这一年是1980年,杨俊进入安徽省黄梅戏剧团。

进剧团不久,也就是在1982年,剧团要到香港演出。

杨俊他们之所以能到香港演出,是有前缘的。

20世纪50年代,黄梅戏在安徽发展了起来。不仅仅在国内流行,还通过影片和唱片传播到了香港。当然,这样的传播要归功于黄梅戏电影《天仙配》。电影让黄梅戏长出了一双翅膀,飞得更远,覆盖面更广。尤其是在港澳地区的放映,效果是空前的。那时港澳地区人人俱唱黄梅调,连著名歌星邓丽君都是唱黄梅调起家的。歌星、影星对黄梅戏的追捧更让黄梅戏家喻户晓。

到80年代初,杨俊、马兰他们一批人进入各级剧团。他们的加入,给黄梅戏补充了新鲜血液,强大的阵容,让安徽上下充满朝气和力量。这时,全国戏曲演出日益红火,黄梅戏演出更是盛况空前,各地黄梅戏剧团翻箱倒柜,把所有能恢复的剧目演了个遍,安徽全省从省到市到县有36个剧团(1981年的官方统计)在演出,就这也满足不了人们的精神需求。那时候,奔波看戏的人群成为一道风景。

有这样的氛围和铺垫,黄梅戏剧团到香港演出顺理成章。

1981年秋,在安徽省政府和文化部门支持下,安徽省黄梅戏剧团积极准备赴香港演出,意在打造黄梅戏品牌。演出的指导思想是“以著名演员为艺术指导,以中年演员为骨干,大胆起用青年演员在舞台上承担重任”。

去香港演出前夕,剧团把演出人员集中到三十里铺排戏。

杨俊看着同学们都带着练功服去排练了,她心里有说不出的不舒服。那时的她,常演的角色有《天仙配》里的三姐、《女驸马》里的小春红、《罗帕记》里的小汪锦龙,等等。凭她的机灵和才情,这些角色对于她来说,一招一式,一颦一笑,驾轻就熟,很容易就能完成,没有得到心仪的角色,她不高兴,没有跟着去。

她在艺校时,是综合素质特别高的女孩子,是光束照着的中心人物,可是此刻,她却不复学校那样的光彩,命运的追光照的是别人。

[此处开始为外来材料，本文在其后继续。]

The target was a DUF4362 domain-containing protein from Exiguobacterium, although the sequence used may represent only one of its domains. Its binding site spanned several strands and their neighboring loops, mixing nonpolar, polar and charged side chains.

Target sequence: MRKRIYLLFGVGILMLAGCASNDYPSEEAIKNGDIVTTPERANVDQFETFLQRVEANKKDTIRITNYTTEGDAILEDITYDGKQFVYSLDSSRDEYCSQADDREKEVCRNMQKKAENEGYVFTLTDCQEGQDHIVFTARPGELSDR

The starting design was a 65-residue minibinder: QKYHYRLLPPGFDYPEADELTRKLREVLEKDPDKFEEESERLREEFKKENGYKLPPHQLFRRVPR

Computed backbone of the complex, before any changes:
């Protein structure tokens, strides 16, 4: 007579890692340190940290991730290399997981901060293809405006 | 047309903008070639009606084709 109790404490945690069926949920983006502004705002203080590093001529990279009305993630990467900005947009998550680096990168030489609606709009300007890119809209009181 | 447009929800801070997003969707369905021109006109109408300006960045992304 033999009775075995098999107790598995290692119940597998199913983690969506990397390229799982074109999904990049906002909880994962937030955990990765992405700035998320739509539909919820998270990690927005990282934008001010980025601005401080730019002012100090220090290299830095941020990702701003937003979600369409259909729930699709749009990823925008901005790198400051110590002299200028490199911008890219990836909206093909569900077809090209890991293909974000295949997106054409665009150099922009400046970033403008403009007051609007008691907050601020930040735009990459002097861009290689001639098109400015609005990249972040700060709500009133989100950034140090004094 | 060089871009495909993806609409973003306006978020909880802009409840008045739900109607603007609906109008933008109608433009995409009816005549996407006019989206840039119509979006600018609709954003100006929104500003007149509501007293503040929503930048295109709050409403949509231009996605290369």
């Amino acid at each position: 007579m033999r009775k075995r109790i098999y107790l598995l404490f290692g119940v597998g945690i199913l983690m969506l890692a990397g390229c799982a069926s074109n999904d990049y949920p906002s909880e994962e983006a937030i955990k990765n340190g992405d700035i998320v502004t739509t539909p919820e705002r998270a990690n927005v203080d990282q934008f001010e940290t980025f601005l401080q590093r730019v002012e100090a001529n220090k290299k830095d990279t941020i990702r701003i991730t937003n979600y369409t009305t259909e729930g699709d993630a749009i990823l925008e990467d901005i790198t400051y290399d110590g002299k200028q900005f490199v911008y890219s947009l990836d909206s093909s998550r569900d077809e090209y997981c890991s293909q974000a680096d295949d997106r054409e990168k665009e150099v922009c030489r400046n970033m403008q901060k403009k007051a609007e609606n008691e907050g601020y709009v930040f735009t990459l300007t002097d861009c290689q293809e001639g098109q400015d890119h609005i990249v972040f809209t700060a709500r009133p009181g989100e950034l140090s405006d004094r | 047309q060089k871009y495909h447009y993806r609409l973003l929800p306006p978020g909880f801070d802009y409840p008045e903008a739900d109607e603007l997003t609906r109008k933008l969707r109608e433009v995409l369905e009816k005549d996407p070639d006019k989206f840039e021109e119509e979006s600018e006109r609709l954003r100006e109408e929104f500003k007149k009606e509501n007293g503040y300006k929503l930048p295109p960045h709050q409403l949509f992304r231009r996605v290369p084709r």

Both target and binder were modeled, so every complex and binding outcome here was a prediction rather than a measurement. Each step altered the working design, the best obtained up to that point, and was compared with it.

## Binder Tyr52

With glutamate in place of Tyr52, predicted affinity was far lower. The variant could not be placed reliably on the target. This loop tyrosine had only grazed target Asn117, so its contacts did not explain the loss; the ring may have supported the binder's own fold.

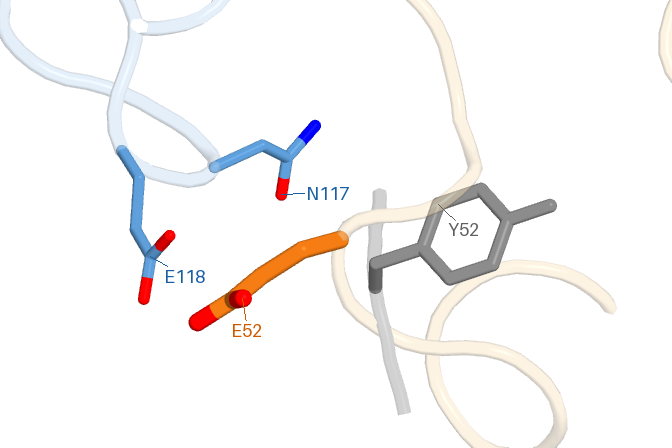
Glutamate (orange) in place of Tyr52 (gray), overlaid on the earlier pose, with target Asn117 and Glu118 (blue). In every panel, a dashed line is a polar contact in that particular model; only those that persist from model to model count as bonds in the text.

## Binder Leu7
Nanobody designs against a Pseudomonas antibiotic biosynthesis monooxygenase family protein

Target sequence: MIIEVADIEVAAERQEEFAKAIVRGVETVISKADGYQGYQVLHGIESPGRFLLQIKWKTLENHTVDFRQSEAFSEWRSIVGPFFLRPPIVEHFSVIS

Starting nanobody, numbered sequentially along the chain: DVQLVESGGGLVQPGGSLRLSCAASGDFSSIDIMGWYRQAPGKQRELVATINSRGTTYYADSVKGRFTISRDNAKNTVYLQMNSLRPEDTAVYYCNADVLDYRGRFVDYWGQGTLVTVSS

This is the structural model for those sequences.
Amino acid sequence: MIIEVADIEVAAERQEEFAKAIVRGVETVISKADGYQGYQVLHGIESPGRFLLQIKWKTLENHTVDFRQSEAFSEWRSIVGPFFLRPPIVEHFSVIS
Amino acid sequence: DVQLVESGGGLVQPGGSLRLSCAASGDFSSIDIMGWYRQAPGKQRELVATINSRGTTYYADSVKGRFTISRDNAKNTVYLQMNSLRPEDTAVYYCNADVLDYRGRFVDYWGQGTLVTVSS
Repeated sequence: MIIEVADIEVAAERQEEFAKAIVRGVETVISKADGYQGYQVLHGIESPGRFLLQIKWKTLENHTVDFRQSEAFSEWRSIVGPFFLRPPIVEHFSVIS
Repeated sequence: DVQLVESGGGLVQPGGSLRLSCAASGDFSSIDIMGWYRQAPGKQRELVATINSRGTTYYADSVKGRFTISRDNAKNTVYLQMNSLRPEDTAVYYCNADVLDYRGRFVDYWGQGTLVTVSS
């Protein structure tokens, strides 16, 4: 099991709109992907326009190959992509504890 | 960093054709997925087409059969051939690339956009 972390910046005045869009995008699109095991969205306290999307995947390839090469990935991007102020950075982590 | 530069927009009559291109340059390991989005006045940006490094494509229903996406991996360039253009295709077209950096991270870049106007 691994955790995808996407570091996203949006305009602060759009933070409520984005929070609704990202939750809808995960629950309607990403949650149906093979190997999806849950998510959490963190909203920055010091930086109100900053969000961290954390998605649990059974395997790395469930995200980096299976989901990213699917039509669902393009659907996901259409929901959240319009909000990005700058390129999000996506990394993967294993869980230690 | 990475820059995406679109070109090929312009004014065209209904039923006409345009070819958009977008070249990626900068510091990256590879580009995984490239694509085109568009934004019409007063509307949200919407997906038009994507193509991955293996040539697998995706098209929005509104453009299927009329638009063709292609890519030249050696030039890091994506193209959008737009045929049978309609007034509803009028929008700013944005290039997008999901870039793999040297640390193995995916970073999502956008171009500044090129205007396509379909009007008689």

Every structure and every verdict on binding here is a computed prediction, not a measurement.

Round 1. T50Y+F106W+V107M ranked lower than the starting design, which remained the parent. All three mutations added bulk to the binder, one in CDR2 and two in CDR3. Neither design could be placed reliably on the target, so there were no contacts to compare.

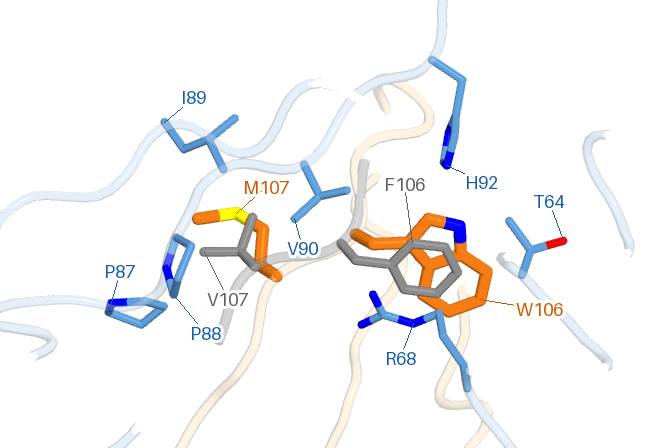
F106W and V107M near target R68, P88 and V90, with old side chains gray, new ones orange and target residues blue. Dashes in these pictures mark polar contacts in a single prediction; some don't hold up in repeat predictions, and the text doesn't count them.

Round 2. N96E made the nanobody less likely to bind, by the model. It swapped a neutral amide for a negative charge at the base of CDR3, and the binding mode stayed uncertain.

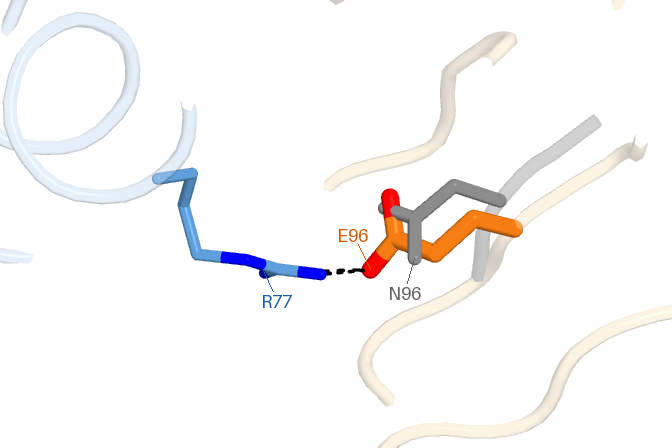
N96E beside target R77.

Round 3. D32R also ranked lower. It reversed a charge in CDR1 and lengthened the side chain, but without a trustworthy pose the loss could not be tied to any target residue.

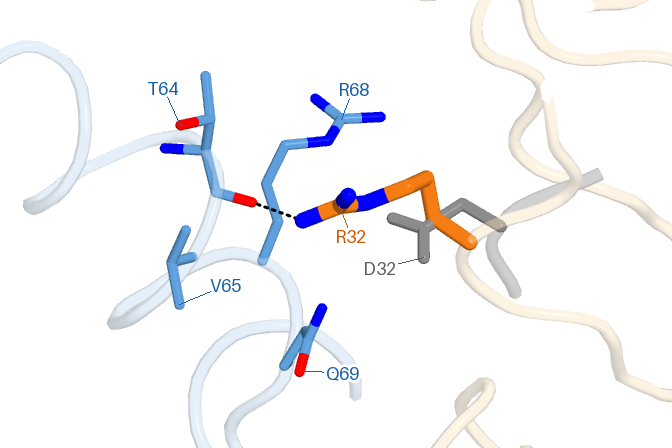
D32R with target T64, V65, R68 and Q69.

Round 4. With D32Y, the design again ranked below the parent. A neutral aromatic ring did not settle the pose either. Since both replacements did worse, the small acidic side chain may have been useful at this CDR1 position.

她不去排练,对同学有嫉妒心,心里难受,就去三十里铺周围的果园里待着。

有时候,只是望着果子出神。有时候躺在树下,看着阳光被树叶切割成许多细细碎碎的光影,想一些不想为外人道的心事。心里那种属于少女的不满像野兽一样叫嚣着,就要挣脱身子,挣脱被衣服包裹起来的听话和服从。说到底,这是少女时期,自己与自己的冲撞。

烦躁时,她就数果子,一个两个三个无数个,数完这棵数那棵,一直数到果园的围墙边,一直数到夕阳落下时。心里的小野兽在数果子的过程中,变得委屈,变得不解。很难过的时候,她会把双手聚拢,接住从树叶边缘流下来的雨,还有早晨的露水,流下一些因为好强而从不向外人显露的泪水。

她想问为什么。她不知道为什么。

虽然自己在学校时不算合群的学生,但她基本功很好,综合素质高,在艺校是高才生,是老师们手里的宝。不知谁说过,综合素质高的人去哪儿都吃不了亏,这句话,她记了一辈子,也始终让自己保持着学习的能力。

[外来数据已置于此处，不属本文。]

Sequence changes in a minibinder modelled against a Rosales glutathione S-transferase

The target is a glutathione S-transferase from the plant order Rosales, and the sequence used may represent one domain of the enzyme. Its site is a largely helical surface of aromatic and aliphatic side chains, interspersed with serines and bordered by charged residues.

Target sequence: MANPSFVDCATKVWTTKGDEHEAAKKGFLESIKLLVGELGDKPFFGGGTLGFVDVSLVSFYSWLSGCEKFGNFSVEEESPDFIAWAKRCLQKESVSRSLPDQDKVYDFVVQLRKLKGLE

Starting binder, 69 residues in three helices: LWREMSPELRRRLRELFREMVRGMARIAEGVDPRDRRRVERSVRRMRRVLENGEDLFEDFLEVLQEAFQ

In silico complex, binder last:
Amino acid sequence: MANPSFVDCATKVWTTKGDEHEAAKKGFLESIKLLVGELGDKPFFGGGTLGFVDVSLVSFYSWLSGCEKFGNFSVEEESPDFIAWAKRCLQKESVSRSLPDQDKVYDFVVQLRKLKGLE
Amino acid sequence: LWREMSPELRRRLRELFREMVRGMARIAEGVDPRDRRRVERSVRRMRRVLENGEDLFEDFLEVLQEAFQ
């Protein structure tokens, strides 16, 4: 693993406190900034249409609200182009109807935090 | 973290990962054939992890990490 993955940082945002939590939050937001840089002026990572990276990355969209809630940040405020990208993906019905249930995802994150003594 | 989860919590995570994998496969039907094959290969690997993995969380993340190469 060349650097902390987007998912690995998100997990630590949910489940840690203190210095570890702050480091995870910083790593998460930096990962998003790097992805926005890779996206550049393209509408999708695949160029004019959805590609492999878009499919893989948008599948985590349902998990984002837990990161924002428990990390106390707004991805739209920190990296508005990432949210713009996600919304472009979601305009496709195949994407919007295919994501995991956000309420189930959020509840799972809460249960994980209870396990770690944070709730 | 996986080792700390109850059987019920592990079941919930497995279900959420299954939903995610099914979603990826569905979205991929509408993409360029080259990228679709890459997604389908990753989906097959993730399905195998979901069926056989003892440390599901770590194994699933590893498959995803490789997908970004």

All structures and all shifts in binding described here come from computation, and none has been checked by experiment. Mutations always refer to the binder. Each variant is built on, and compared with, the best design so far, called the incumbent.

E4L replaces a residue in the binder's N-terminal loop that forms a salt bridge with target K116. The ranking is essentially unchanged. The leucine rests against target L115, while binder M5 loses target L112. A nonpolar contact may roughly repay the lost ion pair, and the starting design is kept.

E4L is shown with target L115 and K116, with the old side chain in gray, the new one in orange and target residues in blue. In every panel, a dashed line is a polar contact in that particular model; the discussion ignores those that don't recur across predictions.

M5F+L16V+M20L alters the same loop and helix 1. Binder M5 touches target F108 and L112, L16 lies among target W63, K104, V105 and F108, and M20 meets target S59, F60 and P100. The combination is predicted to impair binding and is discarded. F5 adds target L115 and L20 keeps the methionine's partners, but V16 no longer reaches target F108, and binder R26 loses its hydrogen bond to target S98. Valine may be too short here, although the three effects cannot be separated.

到了剧团的她,以为自己会像在学校一样,获得大众的关注,收集众人的目光,站在台子上,她就是中心,舞台会给她存在感。

可是,没想到,剧团和学校是不同的两个世界。学校的第一名和演出的第一顺位,是不一样的排行顺序。到了剧团划分行当后,多是青衣演主角,而小花旦只演二、三路角色,她没有一样是差的,表演、基本功、悟性、模样,她都不差,可还是不能成为主角。这样的反差,让她不服又委屈。她怀疑自己,是自己业务不行了吗?她说自己行,可怎么向剧团老师证明自己行?

她不服。

不服,怎么办?

不服,也只能在果园里数果子,看天看白云,看地看青草。也在果园里想着往事。

求学时,她是班里最小的学生。练功时,她常常头晕,老师会对千里迢迢来艺校看望的妈妈说,孩子活动量大,营养不足,身体差会影响成长的。多少年后,妈妈依然心疼地说,家里最对不起的就是小俊了,那时候,全家省吃俭用也得给小俊买麦乳精。这个没想着要生下来的孩子,从出生起就是那么坚强。

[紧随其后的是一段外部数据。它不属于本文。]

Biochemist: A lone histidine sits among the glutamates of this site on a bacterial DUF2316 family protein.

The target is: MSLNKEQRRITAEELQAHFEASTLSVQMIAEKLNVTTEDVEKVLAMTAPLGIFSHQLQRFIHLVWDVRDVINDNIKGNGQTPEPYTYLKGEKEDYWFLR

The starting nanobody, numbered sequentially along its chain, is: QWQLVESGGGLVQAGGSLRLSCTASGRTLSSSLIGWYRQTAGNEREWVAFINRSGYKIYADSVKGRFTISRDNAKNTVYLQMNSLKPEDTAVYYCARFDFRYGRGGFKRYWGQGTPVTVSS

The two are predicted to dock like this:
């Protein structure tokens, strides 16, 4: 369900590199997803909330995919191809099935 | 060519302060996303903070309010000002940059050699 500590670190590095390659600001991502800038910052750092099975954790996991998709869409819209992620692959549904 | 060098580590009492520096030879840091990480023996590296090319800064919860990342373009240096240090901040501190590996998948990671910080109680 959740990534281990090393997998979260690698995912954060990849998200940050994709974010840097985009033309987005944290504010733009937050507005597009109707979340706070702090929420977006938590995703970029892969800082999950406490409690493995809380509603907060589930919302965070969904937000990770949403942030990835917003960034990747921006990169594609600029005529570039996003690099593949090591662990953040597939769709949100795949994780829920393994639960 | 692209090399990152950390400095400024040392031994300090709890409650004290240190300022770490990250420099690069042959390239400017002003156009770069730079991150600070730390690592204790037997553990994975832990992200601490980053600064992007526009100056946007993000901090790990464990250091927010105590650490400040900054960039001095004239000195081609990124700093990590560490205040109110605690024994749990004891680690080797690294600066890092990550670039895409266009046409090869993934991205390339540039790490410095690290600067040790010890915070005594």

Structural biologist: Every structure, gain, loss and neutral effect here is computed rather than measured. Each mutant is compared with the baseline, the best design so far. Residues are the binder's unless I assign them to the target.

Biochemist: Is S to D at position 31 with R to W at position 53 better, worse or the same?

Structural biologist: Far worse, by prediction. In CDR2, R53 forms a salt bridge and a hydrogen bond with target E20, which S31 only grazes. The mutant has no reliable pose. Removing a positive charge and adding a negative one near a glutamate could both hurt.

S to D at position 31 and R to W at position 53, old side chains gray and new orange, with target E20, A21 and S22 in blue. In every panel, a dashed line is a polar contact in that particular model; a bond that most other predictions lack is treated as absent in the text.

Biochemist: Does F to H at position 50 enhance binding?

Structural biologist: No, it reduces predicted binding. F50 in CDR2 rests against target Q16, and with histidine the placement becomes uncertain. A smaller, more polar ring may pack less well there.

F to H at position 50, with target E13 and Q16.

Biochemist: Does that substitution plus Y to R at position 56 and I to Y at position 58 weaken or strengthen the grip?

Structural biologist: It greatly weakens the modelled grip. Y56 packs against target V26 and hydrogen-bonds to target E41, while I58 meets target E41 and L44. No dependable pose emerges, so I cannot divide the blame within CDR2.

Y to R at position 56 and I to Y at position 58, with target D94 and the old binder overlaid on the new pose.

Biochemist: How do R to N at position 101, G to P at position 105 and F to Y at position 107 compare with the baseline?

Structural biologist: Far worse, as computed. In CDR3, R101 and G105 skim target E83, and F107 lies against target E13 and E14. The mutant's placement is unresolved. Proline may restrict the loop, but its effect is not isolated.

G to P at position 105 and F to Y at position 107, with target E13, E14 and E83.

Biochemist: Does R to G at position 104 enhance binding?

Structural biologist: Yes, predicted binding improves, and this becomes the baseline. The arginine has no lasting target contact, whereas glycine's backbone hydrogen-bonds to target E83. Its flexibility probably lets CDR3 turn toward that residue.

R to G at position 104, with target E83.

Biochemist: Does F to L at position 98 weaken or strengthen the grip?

她知道自己家里条件不好,从不向家里提要求,家里给买的麦乳精,她一次只敢吃一点,一桶要吃好久。

她还记得为了节约车费,偶尔还学着逃票。我们都知道,少年的荒唐都不是过错,这里有一种隐秘的快乐,那是属于少年才有的调皮和试着突破规则的尝试。

在艺校时,她酷爱练功,对于高强度的训练,从来没觉得苦。老师的教授,她很快就得要领,她还会被老师指定去给别的同学做示范。

“我是孤雁。”杨俊这样形容那个时候年少的自己。

一只孤雁,形单影只地飞翔在黄梅戏的天空下,沾湿了的翅膀,只能自己暖干,低回的鸣叫只有自己能听到,下雨了,也只能自己给自己打伞。

这些,她都不能给家里讲,因为离开家的那一天,爸爸就说过,以后一切都只能靠自己了。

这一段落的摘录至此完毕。